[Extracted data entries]
_ _ _ _ _
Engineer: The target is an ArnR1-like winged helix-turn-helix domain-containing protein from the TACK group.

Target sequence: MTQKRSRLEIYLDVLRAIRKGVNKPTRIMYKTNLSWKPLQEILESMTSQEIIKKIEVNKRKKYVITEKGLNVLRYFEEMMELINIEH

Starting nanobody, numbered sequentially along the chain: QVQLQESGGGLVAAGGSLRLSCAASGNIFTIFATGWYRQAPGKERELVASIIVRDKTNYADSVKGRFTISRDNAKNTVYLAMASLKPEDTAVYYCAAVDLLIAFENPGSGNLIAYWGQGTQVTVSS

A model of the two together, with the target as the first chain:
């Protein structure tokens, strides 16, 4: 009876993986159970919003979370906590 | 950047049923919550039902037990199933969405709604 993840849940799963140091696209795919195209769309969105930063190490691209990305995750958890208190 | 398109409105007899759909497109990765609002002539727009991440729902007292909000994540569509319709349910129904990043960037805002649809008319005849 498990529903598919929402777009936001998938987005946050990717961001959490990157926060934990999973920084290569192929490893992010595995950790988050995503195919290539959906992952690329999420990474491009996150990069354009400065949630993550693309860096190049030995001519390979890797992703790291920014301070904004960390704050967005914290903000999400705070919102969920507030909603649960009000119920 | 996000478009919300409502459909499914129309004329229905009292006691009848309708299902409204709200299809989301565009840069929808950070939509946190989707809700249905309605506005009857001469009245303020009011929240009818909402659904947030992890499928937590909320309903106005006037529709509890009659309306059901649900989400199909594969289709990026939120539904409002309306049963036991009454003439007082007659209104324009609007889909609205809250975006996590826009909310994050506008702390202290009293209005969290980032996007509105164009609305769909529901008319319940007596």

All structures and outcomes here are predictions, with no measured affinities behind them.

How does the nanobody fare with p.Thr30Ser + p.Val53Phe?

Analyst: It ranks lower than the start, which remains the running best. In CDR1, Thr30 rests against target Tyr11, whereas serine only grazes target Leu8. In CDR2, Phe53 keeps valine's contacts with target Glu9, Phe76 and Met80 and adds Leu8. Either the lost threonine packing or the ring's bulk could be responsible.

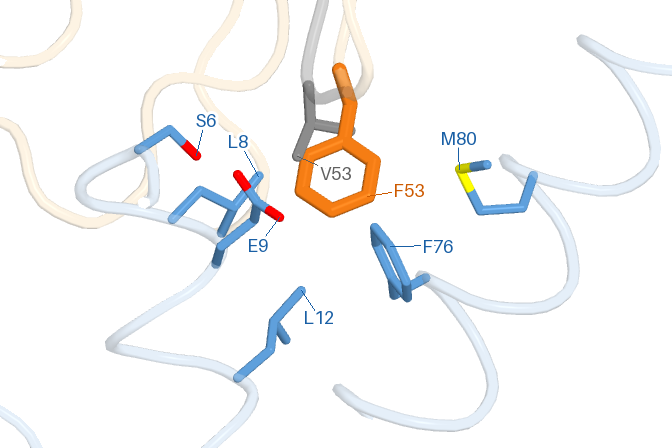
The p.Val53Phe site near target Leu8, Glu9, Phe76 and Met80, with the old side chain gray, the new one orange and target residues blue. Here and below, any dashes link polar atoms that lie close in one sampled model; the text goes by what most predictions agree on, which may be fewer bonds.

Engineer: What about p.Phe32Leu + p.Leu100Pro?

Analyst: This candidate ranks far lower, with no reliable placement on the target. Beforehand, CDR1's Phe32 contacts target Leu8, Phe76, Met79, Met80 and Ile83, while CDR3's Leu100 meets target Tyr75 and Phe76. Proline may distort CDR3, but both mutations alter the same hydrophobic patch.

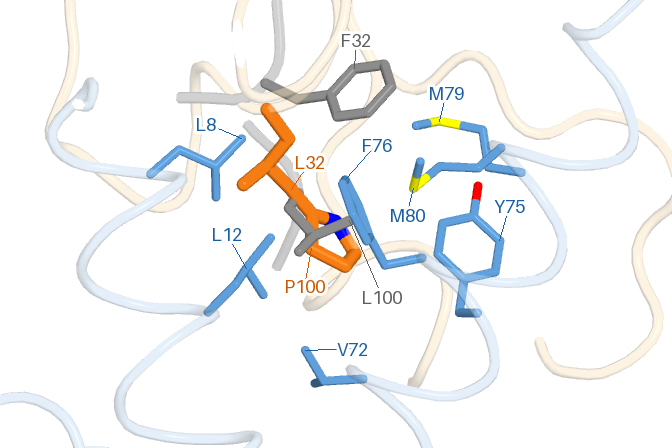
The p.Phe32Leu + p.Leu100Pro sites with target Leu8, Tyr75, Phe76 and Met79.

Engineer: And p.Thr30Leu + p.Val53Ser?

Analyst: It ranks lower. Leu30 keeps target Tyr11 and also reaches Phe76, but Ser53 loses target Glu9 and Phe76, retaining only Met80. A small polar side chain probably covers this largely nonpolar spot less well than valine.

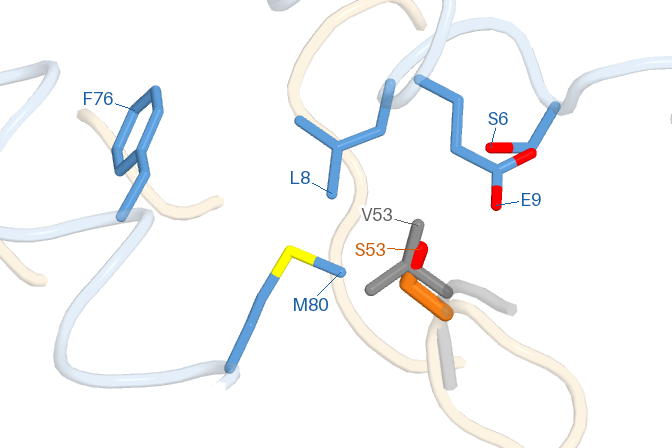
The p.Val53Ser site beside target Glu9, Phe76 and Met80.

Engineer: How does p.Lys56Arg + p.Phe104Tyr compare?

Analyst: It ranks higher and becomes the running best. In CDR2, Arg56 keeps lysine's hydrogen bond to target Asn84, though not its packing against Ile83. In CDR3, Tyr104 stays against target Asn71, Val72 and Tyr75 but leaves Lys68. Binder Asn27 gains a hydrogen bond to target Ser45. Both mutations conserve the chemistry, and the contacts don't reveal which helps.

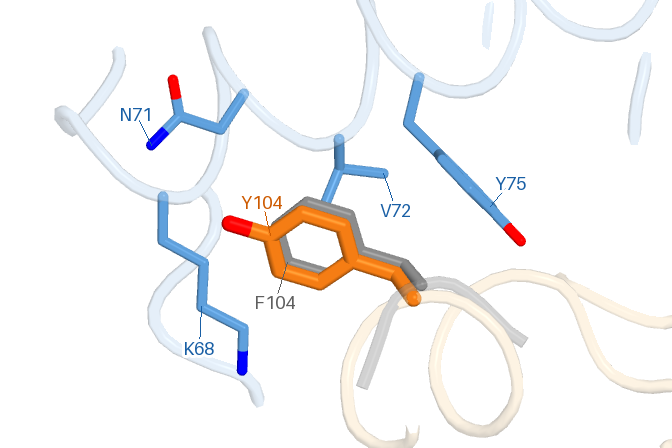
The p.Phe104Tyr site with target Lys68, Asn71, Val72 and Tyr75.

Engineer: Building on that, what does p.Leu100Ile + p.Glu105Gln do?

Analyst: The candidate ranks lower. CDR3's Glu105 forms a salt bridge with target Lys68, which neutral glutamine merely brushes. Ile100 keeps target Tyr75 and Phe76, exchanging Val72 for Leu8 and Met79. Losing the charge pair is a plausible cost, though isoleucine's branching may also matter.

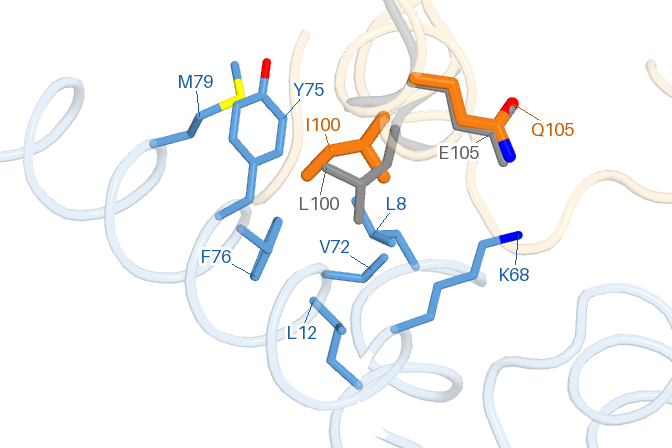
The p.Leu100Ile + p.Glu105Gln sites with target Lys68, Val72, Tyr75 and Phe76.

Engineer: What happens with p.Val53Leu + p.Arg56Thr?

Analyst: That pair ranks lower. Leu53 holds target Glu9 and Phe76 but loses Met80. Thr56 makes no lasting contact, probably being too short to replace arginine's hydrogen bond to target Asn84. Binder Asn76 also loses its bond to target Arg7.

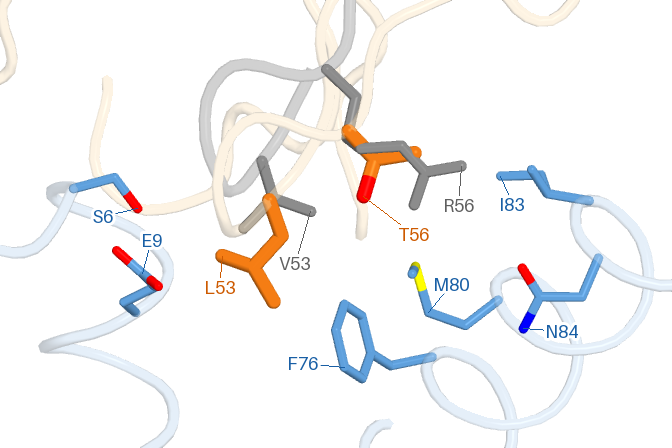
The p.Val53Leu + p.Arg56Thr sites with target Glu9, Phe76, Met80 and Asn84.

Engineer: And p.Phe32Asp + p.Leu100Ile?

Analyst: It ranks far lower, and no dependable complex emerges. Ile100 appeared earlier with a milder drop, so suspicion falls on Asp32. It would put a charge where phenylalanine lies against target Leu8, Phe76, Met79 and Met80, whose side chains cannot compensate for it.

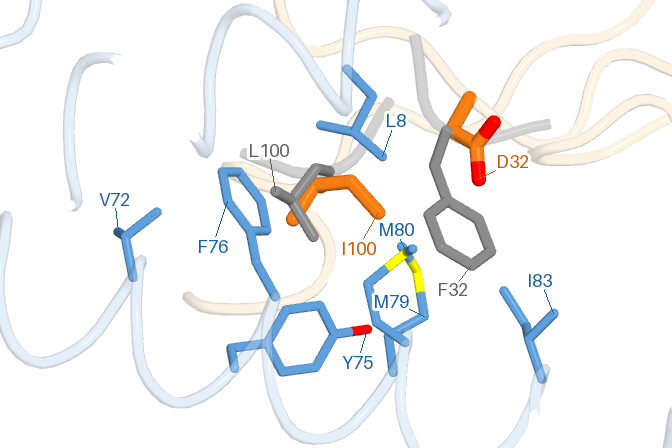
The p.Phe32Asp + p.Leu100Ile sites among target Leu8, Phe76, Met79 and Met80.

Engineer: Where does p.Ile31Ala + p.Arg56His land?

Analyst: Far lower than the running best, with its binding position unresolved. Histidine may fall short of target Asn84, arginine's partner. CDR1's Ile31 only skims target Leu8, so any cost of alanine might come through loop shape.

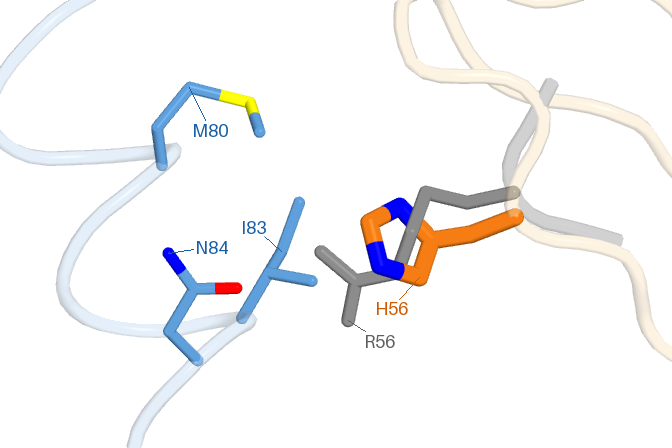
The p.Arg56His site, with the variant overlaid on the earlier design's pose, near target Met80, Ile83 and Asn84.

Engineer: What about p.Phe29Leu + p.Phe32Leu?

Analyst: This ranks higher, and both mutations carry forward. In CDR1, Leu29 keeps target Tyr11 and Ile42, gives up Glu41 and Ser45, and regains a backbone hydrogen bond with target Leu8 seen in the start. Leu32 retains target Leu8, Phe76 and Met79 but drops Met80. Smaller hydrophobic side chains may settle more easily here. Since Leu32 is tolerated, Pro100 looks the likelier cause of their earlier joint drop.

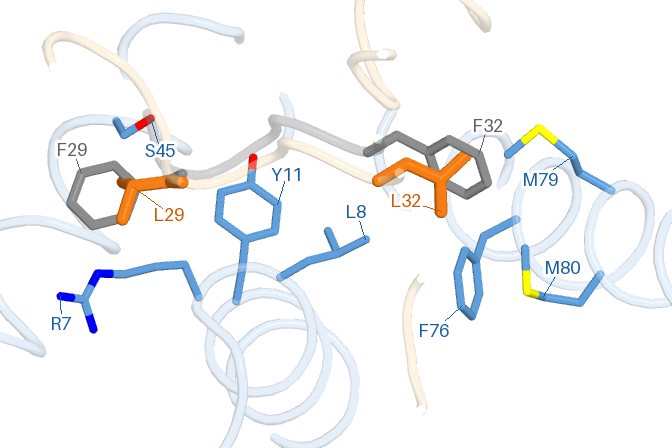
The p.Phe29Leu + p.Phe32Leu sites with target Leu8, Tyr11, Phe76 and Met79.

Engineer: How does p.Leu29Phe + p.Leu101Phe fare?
_ _ _ _ _
- [What the task asks] Find the lines that mention "does" in the entries and show them.

- [Written answer]
How does the nanobody fare with p.Thr30Ser + p.Val53Phe?
Engineer: How does p.Lys56Arg + p.Phe104Tyr compare?
Engineer: Building on that, what does p.Leu100Ile + p.Glu105Gln do?
Engineer: Where does p.Ile31Ala + p.Arg56His land?
Engineer: How does p.Leu29Phe + p.Leu101Phe fare?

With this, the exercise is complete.